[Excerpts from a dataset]
——

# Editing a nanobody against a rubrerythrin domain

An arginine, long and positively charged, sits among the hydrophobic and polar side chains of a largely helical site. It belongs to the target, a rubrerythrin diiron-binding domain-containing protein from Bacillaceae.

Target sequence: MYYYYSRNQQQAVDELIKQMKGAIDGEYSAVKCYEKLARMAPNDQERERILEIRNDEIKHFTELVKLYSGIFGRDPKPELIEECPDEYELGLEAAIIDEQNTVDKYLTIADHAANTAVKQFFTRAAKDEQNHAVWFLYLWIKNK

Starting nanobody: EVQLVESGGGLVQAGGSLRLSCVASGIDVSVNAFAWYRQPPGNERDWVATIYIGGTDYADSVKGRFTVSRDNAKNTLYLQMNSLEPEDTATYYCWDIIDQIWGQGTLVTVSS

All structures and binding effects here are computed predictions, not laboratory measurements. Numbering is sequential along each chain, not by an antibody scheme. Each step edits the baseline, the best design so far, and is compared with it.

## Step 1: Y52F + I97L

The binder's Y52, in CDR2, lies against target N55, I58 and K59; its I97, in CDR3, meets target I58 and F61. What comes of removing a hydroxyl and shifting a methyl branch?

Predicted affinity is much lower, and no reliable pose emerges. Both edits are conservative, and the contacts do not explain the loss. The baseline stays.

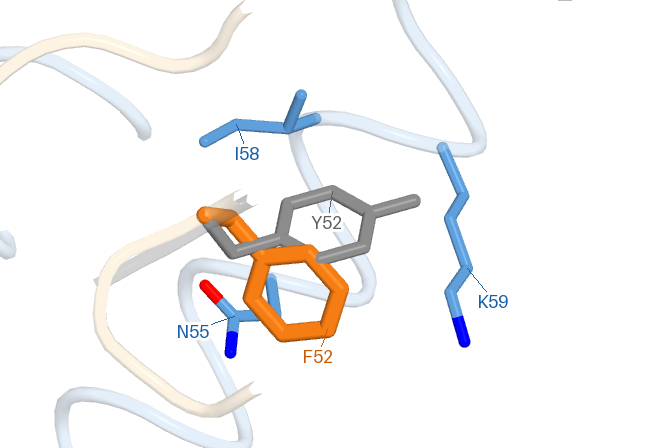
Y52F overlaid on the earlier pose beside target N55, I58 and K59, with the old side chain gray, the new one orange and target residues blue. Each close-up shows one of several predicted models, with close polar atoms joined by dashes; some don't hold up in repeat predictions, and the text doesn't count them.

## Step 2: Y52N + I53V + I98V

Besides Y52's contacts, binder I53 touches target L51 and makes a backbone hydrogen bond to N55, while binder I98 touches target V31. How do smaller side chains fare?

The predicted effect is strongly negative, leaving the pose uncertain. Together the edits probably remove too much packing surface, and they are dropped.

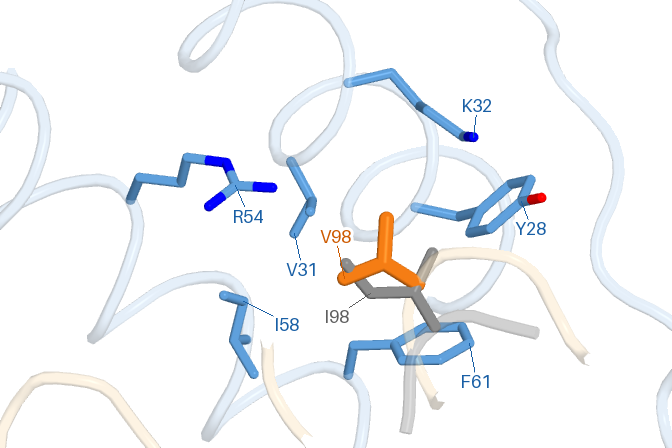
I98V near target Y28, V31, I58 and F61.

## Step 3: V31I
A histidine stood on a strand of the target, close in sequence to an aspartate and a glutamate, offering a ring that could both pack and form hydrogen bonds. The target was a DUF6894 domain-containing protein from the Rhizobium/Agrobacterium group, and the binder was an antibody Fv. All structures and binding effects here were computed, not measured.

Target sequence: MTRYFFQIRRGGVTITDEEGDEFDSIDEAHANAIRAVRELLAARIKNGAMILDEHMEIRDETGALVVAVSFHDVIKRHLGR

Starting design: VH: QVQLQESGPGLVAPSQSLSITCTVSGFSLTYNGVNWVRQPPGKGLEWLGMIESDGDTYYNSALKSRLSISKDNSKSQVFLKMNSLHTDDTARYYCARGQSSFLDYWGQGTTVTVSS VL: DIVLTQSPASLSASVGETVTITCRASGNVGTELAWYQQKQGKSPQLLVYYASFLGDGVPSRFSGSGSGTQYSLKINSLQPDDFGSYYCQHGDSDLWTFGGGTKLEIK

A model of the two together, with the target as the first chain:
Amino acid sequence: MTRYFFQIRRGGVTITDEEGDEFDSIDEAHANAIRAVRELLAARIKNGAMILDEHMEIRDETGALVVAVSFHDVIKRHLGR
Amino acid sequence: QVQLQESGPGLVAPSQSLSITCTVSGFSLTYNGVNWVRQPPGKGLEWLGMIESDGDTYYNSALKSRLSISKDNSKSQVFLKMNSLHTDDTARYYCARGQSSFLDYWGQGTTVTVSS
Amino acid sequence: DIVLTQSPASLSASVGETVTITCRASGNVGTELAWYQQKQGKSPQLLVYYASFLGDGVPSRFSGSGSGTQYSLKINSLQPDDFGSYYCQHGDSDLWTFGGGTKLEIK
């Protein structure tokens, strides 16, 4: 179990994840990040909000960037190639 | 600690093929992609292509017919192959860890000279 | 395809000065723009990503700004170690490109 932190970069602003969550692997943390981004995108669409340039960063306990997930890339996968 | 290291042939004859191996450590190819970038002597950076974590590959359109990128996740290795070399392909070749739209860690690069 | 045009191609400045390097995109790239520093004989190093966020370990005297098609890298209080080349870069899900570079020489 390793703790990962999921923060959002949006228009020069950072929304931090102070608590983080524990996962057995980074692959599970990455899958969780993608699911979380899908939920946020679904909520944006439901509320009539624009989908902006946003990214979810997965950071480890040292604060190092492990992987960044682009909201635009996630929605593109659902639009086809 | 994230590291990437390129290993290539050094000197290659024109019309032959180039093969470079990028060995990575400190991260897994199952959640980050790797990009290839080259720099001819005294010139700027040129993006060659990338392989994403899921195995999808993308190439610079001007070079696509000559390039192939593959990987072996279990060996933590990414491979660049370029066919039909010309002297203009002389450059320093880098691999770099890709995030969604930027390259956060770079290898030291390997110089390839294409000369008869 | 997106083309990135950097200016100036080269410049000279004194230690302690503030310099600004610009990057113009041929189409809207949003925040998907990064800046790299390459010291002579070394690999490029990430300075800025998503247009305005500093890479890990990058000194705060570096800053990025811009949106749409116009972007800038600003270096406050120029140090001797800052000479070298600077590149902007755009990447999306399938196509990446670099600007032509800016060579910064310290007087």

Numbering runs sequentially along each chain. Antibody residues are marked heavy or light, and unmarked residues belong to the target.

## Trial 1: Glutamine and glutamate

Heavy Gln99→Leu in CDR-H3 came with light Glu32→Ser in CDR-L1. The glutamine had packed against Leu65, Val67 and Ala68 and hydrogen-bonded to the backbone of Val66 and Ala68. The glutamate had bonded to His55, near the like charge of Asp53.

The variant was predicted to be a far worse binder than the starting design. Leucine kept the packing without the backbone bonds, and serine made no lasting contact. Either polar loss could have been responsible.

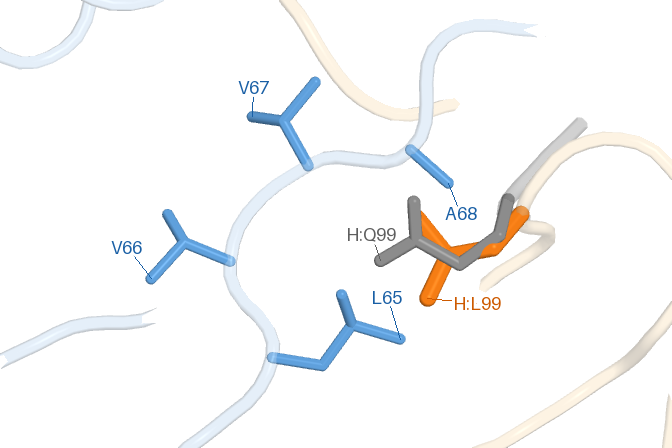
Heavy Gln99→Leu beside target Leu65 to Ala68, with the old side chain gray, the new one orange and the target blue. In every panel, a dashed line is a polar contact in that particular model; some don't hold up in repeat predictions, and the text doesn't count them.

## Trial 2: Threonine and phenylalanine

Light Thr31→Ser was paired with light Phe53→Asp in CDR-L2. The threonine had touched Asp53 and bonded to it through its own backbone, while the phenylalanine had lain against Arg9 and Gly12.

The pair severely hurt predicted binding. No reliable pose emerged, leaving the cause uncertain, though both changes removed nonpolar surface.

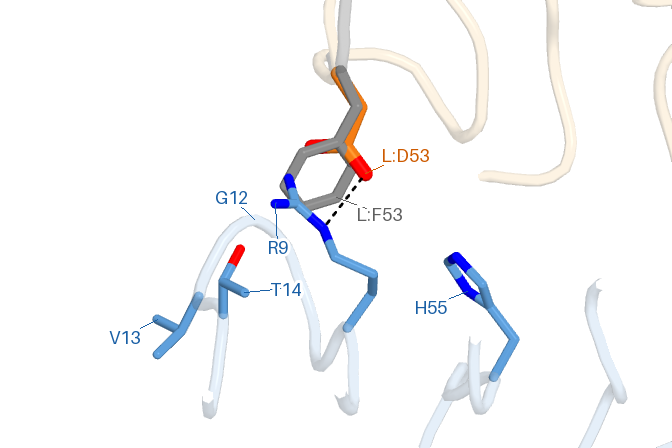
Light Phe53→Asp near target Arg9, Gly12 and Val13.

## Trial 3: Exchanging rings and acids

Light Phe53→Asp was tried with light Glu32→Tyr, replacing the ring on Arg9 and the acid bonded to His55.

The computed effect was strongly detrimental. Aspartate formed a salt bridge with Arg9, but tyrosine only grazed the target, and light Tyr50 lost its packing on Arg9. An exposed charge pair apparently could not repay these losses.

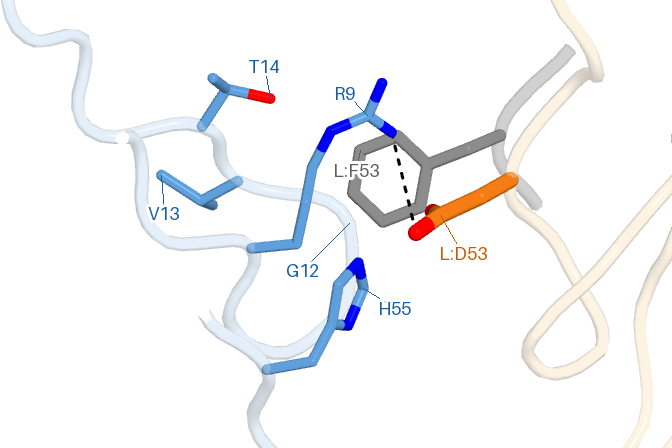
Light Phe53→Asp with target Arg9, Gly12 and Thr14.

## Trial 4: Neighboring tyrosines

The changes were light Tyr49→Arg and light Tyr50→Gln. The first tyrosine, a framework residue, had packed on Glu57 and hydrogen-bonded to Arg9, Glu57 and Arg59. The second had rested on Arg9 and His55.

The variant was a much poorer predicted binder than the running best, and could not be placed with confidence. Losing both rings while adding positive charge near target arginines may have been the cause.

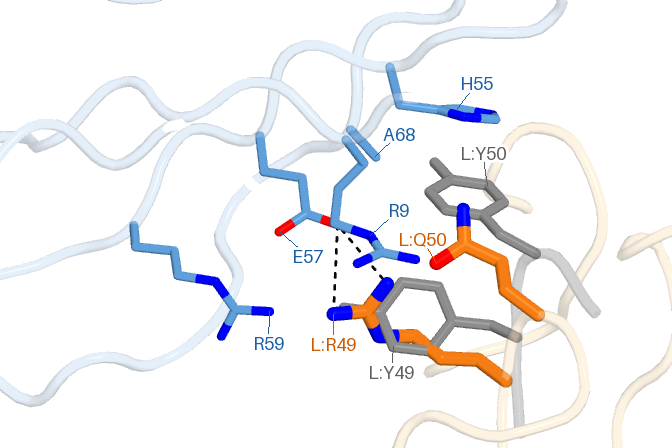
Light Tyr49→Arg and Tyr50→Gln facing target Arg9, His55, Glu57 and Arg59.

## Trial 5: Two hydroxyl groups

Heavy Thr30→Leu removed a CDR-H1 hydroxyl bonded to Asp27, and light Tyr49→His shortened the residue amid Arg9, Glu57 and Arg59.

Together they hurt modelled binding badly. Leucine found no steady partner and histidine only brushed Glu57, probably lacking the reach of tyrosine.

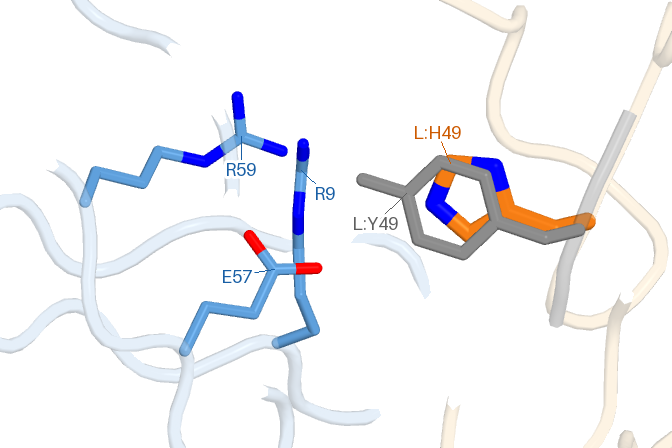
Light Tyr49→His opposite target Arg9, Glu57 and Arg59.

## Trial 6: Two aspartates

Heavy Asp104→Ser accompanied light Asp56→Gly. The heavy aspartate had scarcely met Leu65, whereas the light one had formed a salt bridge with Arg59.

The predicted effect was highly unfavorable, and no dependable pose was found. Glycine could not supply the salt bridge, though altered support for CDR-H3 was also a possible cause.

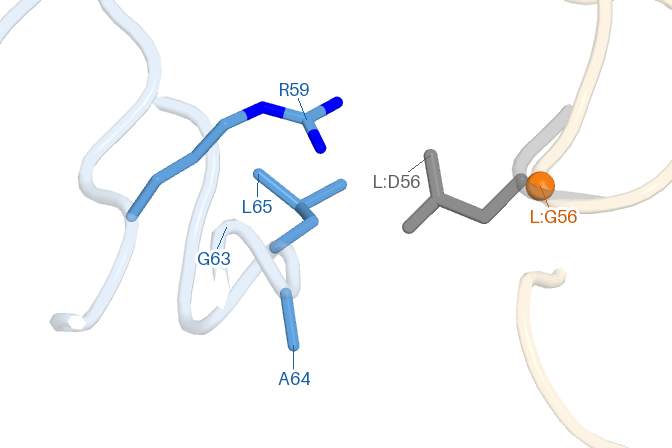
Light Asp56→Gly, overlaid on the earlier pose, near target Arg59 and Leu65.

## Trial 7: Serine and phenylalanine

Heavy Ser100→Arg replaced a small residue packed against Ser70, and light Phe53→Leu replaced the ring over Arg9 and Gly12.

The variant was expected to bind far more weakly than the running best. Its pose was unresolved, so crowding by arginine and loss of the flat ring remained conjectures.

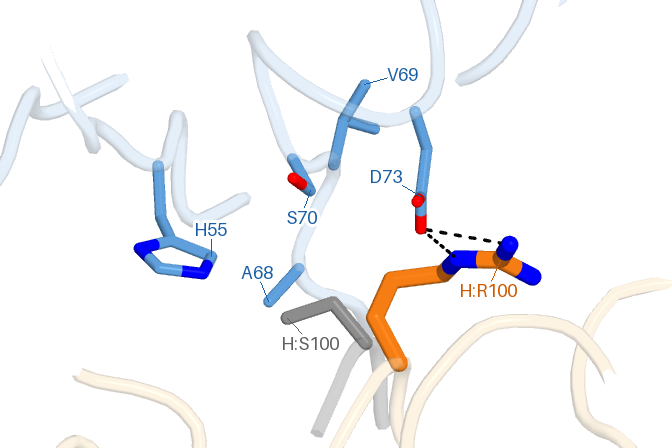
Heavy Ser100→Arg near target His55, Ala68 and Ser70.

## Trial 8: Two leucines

——

_BRIEF_
A verbatim reproduction is expected: starting at the line above that has "All structures and binding effects here are", ending at the line that has "Besides Y52's contacts, binder", both included, and with no pictures and no other lines.

_SOLUTION TO THE EXERCISE_
All structures and binding effects here are computed predictions, not laboratory measurements. Numbering is sequential along each chain, not by an antibody scheme. Each step edits the baseline, the best design so far, and is compared with it.

## Step 1: Y52F + I97L

The binder's Y52, in CDR2, lies against target N55, I58 and K59; its I97, in CDR3, meets target I58 and F61. What comes of removing a hydroxyl and shifting a methyl branch?

Predicted affinity is much lower, and no reliable pose emerges. Both edits are conservative, and the contacts do not explain the loss. The baseline stays.

Y52F overlaid on the earlier pose beside target N55, I58 and K59, with the old side chain gray, the new one orange and target residues blue. Each close-up shows one of several predicted models, with close polar atoms joined by dashes; some don't hold up in repeat predictions, and the text doesn't count them.

## Step 2: Y52N + I53V + I98V

Besides Y52's contacts, binder I53 touches target L51 and makes a backbone hydrogen bond to N55, while binder I98 touches target V31. How do smaller side chains fare?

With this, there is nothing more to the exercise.